Pertamina telah memiliki perencanaan terkait kegiatan apa saja yang akan dijalankan di Blok Rokan pada tahun depan. Tidak hanya itu, perusahaan migas milik pemerintah ini juga telah menyiapkan dana. Direktur Hulu Pertamina Dharmawan H Samsu sempat mengungkapkan, pihaknya siap mendanai pengeboran sumur di Blok Rokan pada tahun depan. Namun, realisasi kegiatan ini tergantung pada kesepakatan dengan Chevron. Terkait jumlah sumur yang akan dibor, pihaknya ingin sebanyak-banyaknya, namun hal ini dipengaruhi oleh ketersediaan well head dan valve yang dimiliki.
“Skenario kami, akan lihat di gudang mereka berapa, yang serupa di tempat kami berapa, yang bisa kami pinjam berapa, ini sedang dikerjakan. Kemudian kami harus mengaktifkan kru dulu. Jadi diperlukan paling tidak at least second quartal,” ujarnya.
Blok Rokan pada masa kejayaannya di 1973, produksi minyaknya hampir mencapai 1 juta bph. Namun, produksi blok migas ini terus turun seiring berjalannya waktu. Di 2011, Blok Rokan masih menghasilkan minyak sekitar 356,98 ribu bph atau berkontribusi 39,56% dari total produksi minyak nasional saat itu 902,35 bph.
Namun mengacu data SKK Migas, di akhir September lalu, lifting minyak blok ini hanya 192.193 bph atau 25,8% dari total lifting minyak nasional 744.700 bph. Pemerintah telah menetapkan Pertamina sebagai operator Blok Rokan pasca kontrak eksistingnya berakhir pada 2021 nanti pada Juli tahun 2018 lalu. Namun, kontrak PSC Blok Rokan untuk periode setelah 2021, baru saja ditandatangani oleh Pertamina pada Mei tahun 2019. Proses transisi pengelolaan Blok Rokan baru saja beroperasi pasca kontrak baru ditandatangani.
Mengacu kontrak baru ini, Pertamina memiliki komitmen kerja pasti (KKP) untuk lima tahun pertama di Blok Rokan senilai US$ 500 juta atau sekitar Rp 7,2 triliun.

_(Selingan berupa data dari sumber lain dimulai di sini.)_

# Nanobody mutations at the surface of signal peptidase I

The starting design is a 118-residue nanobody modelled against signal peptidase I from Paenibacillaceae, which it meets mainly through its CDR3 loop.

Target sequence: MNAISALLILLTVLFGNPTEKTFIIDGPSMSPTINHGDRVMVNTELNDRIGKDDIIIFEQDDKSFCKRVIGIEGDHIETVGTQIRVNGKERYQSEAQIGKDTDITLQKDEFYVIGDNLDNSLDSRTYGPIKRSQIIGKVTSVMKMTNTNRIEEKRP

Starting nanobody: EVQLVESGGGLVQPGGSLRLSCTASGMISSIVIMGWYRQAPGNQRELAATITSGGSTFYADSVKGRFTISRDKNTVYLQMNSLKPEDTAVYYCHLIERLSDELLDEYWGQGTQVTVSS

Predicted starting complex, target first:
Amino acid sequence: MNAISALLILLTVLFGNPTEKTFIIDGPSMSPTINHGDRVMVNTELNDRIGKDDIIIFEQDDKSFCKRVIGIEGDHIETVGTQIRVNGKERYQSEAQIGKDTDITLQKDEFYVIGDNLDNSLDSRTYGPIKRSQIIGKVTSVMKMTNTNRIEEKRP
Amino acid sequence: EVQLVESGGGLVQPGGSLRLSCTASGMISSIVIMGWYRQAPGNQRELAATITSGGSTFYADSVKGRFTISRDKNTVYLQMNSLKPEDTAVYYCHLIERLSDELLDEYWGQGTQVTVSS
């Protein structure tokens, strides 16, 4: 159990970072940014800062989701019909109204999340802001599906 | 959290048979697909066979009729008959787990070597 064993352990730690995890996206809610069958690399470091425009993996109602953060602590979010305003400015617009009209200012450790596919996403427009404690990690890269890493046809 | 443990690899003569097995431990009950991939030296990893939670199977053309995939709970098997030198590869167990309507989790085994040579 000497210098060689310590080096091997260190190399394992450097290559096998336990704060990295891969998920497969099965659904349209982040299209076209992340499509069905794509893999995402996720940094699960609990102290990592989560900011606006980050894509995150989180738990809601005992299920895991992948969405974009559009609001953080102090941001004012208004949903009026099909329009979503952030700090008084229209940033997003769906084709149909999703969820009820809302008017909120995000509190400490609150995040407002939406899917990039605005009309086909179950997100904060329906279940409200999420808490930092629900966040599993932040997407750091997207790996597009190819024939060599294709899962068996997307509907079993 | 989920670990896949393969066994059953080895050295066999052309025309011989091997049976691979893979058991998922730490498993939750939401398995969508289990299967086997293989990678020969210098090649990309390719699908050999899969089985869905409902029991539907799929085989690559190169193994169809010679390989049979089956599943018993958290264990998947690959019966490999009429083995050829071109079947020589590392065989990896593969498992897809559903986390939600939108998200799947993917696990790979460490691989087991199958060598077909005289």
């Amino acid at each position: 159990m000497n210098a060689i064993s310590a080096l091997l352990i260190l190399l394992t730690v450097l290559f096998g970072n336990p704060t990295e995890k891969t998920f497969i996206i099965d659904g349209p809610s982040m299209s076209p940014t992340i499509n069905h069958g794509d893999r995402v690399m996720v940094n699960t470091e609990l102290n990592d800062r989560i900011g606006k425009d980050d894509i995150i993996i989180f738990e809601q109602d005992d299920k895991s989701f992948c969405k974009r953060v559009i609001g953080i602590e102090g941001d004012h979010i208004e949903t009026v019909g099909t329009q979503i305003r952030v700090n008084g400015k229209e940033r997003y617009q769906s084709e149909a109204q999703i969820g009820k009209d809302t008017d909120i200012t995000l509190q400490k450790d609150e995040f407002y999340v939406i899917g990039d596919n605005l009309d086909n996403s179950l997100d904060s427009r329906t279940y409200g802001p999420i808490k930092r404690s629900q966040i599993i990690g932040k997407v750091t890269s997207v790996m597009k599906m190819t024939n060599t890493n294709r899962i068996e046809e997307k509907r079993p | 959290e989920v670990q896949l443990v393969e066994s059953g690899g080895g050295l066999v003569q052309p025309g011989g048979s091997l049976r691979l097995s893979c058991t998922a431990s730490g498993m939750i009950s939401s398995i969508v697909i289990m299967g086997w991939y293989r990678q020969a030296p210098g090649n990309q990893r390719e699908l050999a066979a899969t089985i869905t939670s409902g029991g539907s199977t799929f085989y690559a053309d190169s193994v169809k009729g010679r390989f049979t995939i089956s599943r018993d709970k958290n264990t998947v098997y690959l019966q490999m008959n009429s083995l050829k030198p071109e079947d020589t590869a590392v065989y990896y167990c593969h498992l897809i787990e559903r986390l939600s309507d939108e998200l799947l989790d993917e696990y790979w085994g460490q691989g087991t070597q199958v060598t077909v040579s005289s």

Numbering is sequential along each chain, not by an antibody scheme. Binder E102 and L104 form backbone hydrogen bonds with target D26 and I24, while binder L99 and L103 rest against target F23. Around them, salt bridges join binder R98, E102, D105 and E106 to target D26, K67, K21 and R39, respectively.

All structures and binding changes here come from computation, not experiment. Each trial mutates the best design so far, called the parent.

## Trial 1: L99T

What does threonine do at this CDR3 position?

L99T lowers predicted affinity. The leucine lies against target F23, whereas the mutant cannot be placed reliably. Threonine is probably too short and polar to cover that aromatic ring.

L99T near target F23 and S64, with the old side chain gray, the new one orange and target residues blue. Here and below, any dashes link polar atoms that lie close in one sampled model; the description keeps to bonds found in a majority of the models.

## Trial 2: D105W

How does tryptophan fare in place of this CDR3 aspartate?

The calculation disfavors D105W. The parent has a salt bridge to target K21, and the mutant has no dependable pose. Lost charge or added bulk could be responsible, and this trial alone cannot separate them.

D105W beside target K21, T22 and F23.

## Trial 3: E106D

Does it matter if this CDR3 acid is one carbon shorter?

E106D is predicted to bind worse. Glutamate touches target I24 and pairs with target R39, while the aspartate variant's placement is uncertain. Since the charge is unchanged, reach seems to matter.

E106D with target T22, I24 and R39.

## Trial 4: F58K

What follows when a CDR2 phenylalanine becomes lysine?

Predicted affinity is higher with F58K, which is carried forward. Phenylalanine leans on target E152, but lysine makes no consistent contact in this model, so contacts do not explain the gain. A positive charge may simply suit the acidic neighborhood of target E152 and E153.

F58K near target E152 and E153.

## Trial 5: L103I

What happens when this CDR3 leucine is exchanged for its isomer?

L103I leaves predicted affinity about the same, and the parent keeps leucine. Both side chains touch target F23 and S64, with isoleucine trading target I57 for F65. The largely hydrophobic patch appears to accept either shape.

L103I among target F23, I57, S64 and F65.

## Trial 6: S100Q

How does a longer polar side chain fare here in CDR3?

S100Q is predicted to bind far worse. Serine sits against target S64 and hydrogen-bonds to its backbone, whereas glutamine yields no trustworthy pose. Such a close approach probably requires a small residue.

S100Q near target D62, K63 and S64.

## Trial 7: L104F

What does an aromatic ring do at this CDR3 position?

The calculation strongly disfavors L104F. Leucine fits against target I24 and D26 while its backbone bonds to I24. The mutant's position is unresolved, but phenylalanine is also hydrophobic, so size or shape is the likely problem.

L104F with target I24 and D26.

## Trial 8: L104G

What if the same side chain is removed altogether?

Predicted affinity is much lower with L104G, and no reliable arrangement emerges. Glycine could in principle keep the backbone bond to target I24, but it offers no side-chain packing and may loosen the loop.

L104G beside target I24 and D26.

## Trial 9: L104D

Beberapa kegiatan yang akan didanai dengan KKP ini yakni studi EOR senilai US$ 4 juta, pengeboran 11 sumur eksplorasi US$ 69,8 juta, pengeboran lima sumur Telisa US$ 18,1 juta, stage-1 CEOR 7 pattern US$ 247 juta, dan stage-1 steam flood Kulin atau Rantau Bais US$ 88,6 juta.